Dataset entries
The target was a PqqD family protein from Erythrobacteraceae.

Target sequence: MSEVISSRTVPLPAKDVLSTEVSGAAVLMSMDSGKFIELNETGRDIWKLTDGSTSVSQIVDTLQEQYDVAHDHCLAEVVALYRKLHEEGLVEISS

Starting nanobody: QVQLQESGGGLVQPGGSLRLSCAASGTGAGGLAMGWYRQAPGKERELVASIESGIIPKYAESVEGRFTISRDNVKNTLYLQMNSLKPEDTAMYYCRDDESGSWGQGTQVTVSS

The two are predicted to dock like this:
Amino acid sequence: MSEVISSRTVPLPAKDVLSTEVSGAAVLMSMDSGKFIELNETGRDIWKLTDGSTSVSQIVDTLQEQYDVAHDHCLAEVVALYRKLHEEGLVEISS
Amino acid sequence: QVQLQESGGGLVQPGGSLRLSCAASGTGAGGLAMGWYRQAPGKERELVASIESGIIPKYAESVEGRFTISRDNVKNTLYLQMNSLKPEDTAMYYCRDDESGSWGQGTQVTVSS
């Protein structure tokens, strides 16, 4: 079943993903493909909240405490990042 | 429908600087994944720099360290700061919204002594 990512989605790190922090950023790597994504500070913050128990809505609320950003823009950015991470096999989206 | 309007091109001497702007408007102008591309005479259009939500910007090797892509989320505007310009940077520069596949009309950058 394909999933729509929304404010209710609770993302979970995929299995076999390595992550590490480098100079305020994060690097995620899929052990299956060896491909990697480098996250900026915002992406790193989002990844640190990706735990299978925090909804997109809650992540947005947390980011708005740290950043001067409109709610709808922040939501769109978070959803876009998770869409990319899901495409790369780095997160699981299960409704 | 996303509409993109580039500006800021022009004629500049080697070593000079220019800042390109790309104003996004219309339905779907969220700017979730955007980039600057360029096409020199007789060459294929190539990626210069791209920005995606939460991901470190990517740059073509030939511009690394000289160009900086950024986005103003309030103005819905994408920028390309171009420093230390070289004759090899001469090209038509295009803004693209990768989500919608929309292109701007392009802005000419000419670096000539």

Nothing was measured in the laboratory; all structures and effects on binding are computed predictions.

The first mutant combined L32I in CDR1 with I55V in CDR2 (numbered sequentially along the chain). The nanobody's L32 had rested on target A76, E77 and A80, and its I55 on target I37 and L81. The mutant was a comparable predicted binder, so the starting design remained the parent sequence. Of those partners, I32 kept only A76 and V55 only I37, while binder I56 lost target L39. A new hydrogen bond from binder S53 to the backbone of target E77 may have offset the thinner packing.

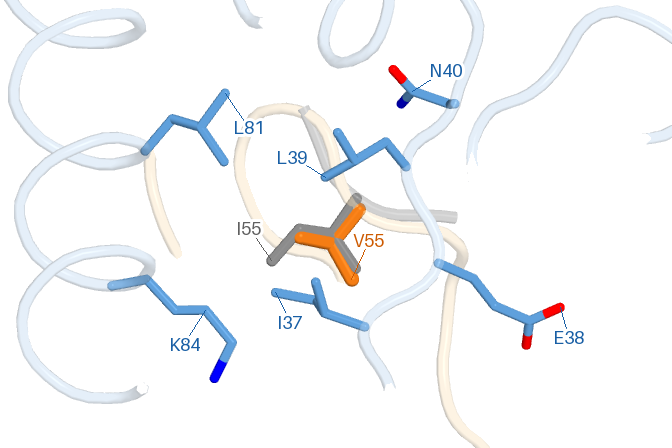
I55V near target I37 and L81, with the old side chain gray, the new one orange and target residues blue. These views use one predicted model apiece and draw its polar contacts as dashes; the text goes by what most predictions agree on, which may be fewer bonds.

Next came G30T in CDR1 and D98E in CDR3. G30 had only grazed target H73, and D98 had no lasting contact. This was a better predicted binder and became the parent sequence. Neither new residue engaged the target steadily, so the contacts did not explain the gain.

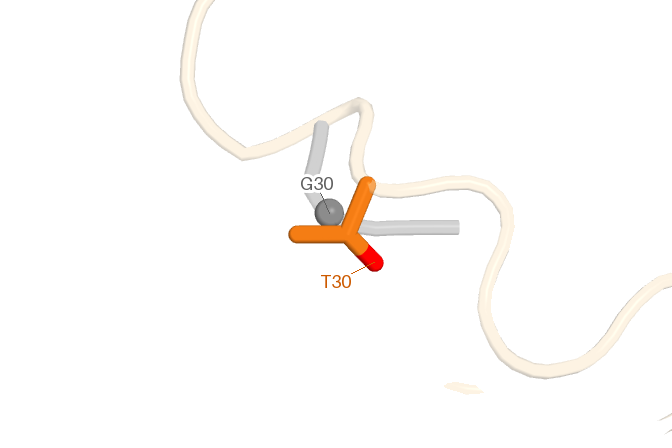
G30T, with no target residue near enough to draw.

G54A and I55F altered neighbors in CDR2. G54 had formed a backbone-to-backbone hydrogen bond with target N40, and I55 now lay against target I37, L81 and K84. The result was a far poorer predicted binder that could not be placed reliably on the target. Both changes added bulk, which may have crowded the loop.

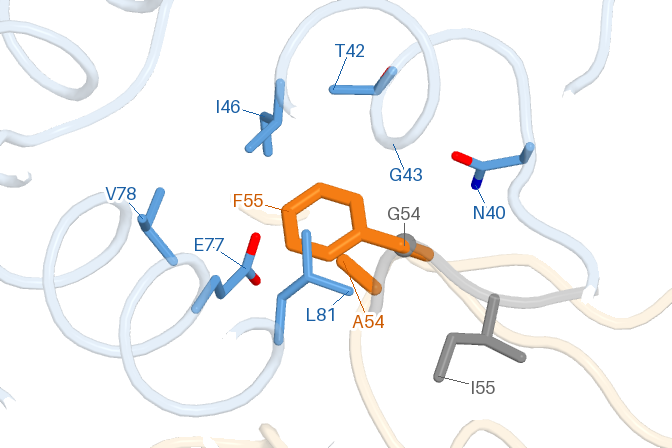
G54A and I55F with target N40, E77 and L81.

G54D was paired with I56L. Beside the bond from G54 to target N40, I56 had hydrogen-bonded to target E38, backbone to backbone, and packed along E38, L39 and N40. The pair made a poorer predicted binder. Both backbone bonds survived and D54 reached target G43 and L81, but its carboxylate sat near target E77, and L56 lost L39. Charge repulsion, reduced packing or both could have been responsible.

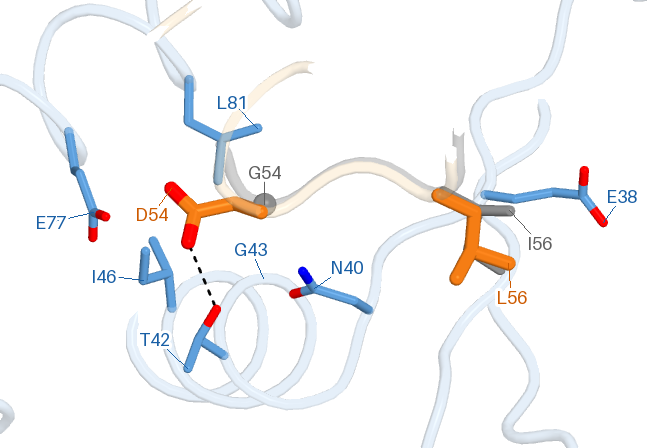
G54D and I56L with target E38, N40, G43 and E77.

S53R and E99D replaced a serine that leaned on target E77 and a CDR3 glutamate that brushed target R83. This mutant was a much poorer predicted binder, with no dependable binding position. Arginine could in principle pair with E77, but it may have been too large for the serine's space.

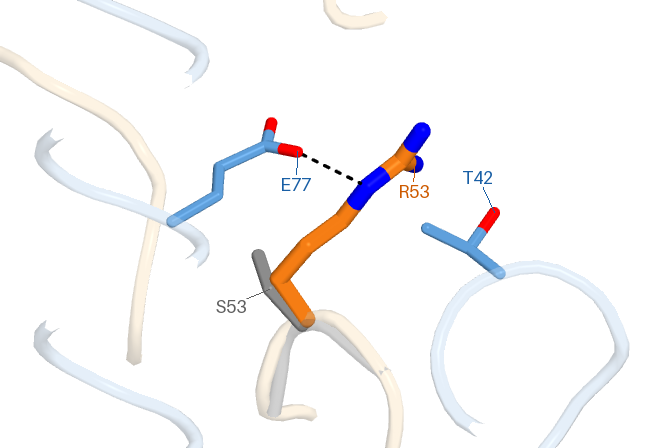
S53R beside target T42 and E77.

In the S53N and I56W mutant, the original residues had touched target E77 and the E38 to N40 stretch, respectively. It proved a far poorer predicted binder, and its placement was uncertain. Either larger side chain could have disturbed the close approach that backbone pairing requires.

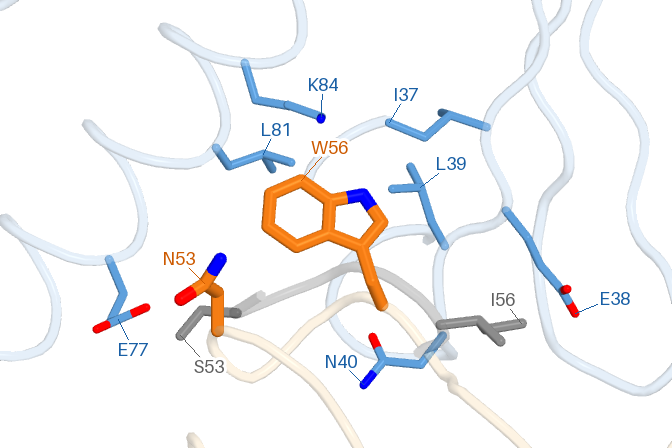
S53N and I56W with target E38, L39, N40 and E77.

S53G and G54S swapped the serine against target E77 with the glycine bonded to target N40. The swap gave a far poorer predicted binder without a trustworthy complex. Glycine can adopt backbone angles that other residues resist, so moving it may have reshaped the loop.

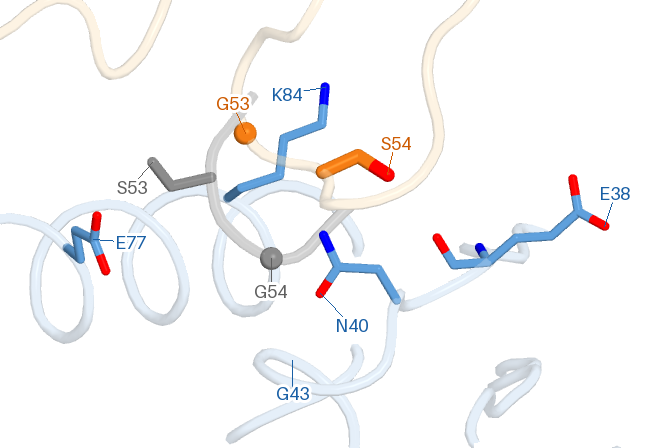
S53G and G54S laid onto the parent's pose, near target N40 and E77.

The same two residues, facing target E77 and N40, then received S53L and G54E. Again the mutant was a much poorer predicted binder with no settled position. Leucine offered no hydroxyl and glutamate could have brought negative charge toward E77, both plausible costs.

**Exercise description:** Leave the images out and print each entry exactly.

**Response box:**
The target was a PqqD family protein from Erythrobacteraceae.

Target sequence: MSEVISSRTVPLPAKDVLSTEVSGAAVLMSMDSGKFIELNETGRDIWKLTDGSTSVSQIVDTLQEQYDVAHDHCLAEVVALYRKLHEEGLVEISS

Starting nanobody: QVQLQESGGGLVQPGGSLRLSCAASGTGAGGLAMGWYRQAPGKERELVASIESGIIPKYAESVEGRFTISRDNVKNTLYLQMNSLKPEDTAMYYCRDDESGSWGQGTQVTVSS

The two are predicted to dock like this:
Amino acid sequence: MSEVISSRTVPLPAKDVLSTEVSGAAVLMSMDSGKFIELNETGRDIWKLTDGSTSVSQIVDTLQEQYDVAHDHCLAEVVALYRKLHEEGLVEISS
Amino acid sequence: QVQLQESGGGLVQPGGSLRLSCAASGTGAGGLAMGWYRQAPGKERELVASIESGIIPKYAESVEGRFTISRDNVKNTLYLQMNSLKPEDTAMYYCRDDESGSWGQGTQVTVSS
């Protein structure tokens, strides 16, 4: 079943993903493909909240405490990042 | 429908600087994944720099360290700061919204002594 990512989605790190922090950023790597994504500070913050128990809505609320950003823009950015991470096999989206 | 309007091109001497702007408007102008591309005479259009939500910007090797892509989320505007310009940077520069596949009309950058 394909999933729509929304404010209710609770993302979970995929299995076999390595992550590490480098100079305020994060690097995620899929052990299956060896491909990697480098996250900026915002992406790193989002990844640190990706735990299978925090909804997109809650992540947005947390980011708005740290950043001067409109709610709808922040939501769109978070959803876009998770869409990319899901495409790369780095997160699981299960409704 | 996303509409993109580039500006800021022009004629500049080697070593000079220019800042390109790309104003996004219309339905779907969220700017979730955007980039600057360029096409020199007789060459294929190539990626210069791209920005995606939460991901470190990517740059073509030939511009690394000289160009900086950024986005103003309030103005819905994408920028390309171009420093230390070289004759090899001469090209038509295009803004693209990768989500919608929309292109701007392009802005000419000419670096000539």

Nothing was measured in the laboratory; all structures and effects on binding are computed predictions.

The first mutant combined L32I in CDR1 with I55V in CDR2 (numbered sequentially along the chain). The nanobody's L32 had rested on target A76, E77 and A80, and its I55 on target I37 and L81. The mutant was a comparable predicted binder, so the starting design remained the parent sequence. Of those partners, I32 kept only A76 and V55 only I37, while binder I56 lost target L39. A new hydrogen bond from binder S53 to the backbone of target E77 may have offset the thinner packing.

I55V near target I37 and L81, with the old side chain gray, the new one orange and target residues blue. These views use one predicted model apiece and draw its polar contacts as dashes; the text goes by what most predictions agree on, which may be fewer bonds.

Next came G30T in CDR1 and D98E in CDR3. G30 had only grazed target H73, and D98 had no lasting contact. This was a better predicted binder and became the parent sequence. Neither new residue engaged the target steadily, so the contacts did not explain the gain.

G30T, with no target residue near enough to draw.

G54A and I55F altered neighbors in CDR2. G54 had formed a backbone-to-backbone hydrogen bond with target N40, and I55 now lay against target I37, L81 and K84. The result was a far poorer predicted binder that could not be placed reliably on the target. Both changes added bulk, which may have crowded the loop.

G54A and I55F with target N40, E77 and L81.

G54D was paired with I56L. Beside the bond from G54 to target N40, I56 had hydrogen-bonded to target E38, backbone to backbone, and packed along E38, L39 and N40. The pair made a poorer predicted binder. Both backbone bonds survived and D54 reached target G43 and L81, but its carboxylate sat near target E77, and L56 lost L39. Charge repulsion, reduced packing or both could have been responsible.

G54D and I56L with target E38, N40, G43 and E77.

S53R and E99D replaced a serine that leaned on target E77 and a CDR3 glutamate that brushed target R83. This mutant was a much poorer predicted binder, with no dependable binding position. Arginine could in principle pair with E77, but it may have been too large for the serine's space.

S53R beside target T42 and E77.

In the S53N and I56W mutant, the original residues had touched target E77 and the E38 to N40 stretch, respectively. It proved a far poorer predicted binder, and its placement was uncertain. Either larger side chain could have disturbed the close approach that backbone pairing requires.

S53N and I56W with target E38, L39, N40 and E77.

S53G and G54S swapped the serine against target E77 with the glycine bonded to target N40. The swap gave a far poorer predicted binder without a trustworthy complex. Glycine can adopt backbone angles that other residues resist, so moving it may have reshaped the loop.

S53G and G54S laid onto the parent's pose, near target N40 and E77.

The same two residues, facing target E77 and N40, then received S53L and G54E. Again the mutant was a much poorer predicted binder with no settled position. Leucine offered no hydroxyl and glutamate could have brought negative charge toward E77, both plausible costs.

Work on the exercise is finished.